● DATA PROVIDED
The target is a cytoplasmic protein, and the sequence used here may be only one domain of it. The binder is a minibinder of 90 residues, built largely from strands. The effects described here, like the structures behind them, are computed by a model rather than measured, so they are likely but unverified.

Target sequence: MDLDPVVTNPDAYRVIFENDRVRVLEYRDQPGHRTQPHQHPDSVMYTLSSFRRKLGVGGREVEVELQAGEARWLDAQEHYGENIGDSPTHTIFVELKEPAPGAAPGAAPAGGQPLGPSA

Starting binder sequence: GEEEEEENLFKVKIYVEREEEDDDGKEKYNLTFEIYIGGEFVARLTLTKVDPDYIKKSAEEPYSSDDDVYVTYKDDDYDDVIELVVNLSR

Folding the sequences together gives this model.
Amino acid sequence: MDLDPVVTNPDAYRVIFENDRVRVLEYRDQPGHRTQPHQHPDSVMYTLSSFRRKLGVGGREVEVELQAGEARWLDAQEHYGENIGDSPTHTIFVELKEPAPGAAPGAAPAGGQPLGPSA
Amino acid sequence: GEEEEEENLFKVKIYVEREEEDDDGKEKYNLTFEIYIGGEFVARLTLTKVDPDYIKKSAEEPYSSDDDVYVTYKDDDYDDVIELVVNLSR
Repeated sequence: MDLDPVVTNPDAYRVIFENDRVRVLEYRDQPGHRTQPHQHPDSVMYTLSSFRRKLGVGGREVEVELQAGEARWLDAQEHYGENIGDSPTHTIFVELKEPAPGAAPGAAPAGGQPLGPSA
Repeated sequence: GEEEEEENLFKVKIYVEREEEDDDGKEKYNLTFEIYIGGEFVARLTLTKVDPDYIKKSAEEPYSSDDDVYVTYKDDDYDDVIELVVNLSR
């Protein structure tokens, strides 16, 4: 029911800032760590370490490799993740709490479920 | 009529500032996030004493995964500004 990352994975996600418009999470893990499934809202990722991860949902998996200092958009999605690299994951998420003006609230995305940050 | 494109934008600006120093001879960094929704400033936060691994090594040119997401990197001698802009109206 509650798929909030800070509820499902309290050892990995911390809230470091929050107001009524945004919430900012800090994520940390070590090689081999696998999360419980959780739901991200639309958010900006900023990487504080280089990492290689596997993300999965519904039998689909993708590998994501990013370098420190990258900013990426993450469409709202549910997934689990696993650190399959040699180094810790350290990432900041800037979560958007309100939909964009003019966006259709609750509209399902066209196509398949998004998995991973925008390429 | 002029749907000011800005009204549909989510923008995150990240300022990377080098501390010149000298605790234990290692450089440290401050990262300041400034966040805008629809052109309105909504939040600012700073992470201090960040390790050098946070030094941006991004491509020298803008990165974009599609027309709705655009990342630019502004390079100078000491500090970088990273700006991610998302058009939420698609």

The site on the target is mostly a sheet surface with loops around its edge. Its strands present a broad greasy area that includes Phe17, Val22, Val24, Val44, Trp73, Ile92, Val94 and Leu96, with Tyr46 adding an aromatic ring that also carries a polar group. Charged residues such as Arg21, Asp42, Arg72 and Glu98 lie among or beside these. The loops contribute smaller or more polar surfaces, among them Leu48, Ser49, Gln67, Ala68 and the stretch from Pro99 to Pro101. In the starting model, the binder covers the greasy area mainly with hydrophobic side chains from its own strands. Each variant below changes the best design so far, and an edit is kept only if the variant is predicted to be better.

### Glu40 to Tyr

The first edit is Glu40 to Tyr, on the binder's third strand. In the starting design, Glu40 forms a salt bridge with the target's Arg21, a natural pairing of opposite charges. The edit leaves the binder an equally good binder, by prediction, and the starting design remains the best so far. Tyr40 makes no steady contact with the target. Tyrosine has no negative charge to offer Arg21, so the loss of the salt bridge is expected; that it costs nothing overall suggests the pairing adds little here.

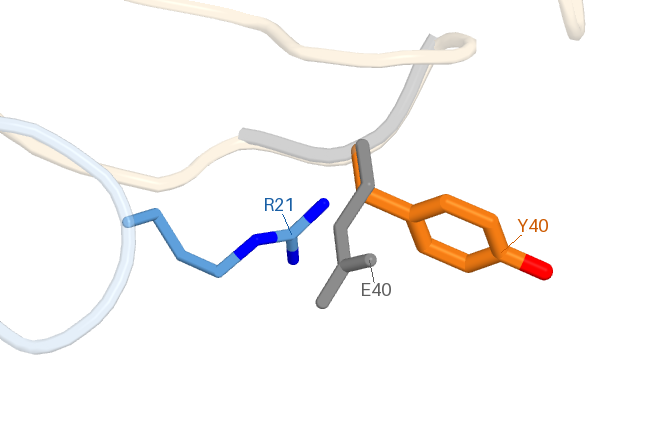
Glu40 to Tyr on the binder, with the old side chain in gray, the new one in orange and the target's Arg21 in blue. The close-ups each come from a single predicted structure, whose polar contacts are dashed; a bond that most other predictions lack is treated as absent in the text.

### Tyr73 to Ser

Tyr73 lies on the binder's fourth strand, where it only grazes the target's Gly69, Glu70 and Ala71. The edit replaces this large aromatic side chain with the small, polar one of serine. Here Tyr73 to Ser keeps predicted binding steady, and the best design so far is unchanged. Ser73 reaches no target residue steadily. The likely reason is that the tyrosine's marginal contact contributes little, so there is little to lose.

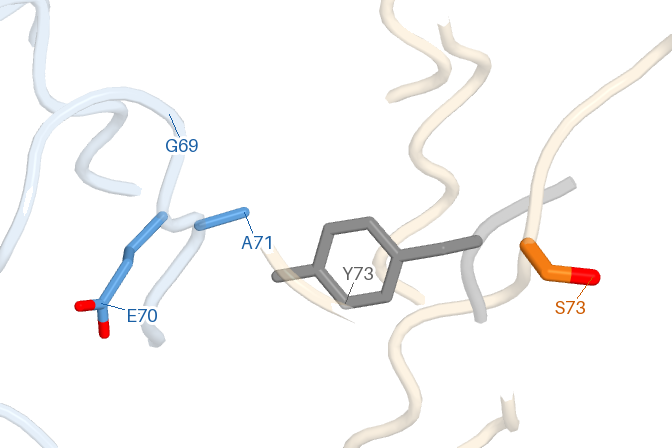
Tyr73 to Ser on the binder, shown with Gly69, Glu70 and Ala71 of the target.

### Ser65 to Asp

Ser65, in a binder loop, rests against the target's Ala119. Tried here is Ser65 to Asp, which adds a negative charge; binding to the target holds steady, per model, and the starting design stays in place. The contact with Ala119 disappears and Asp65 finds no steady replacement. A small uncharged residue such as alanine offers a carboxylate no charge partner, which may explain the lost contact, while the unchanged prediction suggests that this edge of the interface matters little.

● ACTIVITY
From the records above, copy exactly the lines starting at the one with "The first edit" and ending at the one with "### Ser65 to Asp", and no others. Pictures stay out.

● SOLUTION
The first edit is Glu40 to Tyr, on the binder's third strand. In the starting design, Glu40 forms a salt bridge with the target's Arg21, a natural pairing of opposite charges. The edit leaves the binder an equally good binder, by prediction, and the starting design remains the best so far. Tyr40 makes no steady contact with the target. Tyrosine has no negative charge to offer Arg21, so the loss of the salt bridge is expected; that it costs nothing overall suggests the pairing adds little here.

Glu40 to Tyr on the binder, with the old side chain in gray, the new one in orange and the target's Arg21 in blue. The close-ups each come from a single predicted structure, whose polar contacts are dashed; a bond that most other predictions lack is treated as absent in the text.

### Tyr73 to Ser

Tyr73 lies on the binder's fourth strand, where it only grazes the target's Gly69, Glu70 and Ala71. The edit replaces this large aromatic side chain with the small, polar one of serine. Here Tyr73 to Ser keeps predicted binding steady, and the best design so far is unchanged. Ser73 reaches no target residue steadily. The likely reason is that the tyrosine's marginal contact contributes little, so there is little to lose.

Tyr73 to Ser on the binder, shown with Gly69, Glu70 and Ala71 of the target.

### Ser65 to Asp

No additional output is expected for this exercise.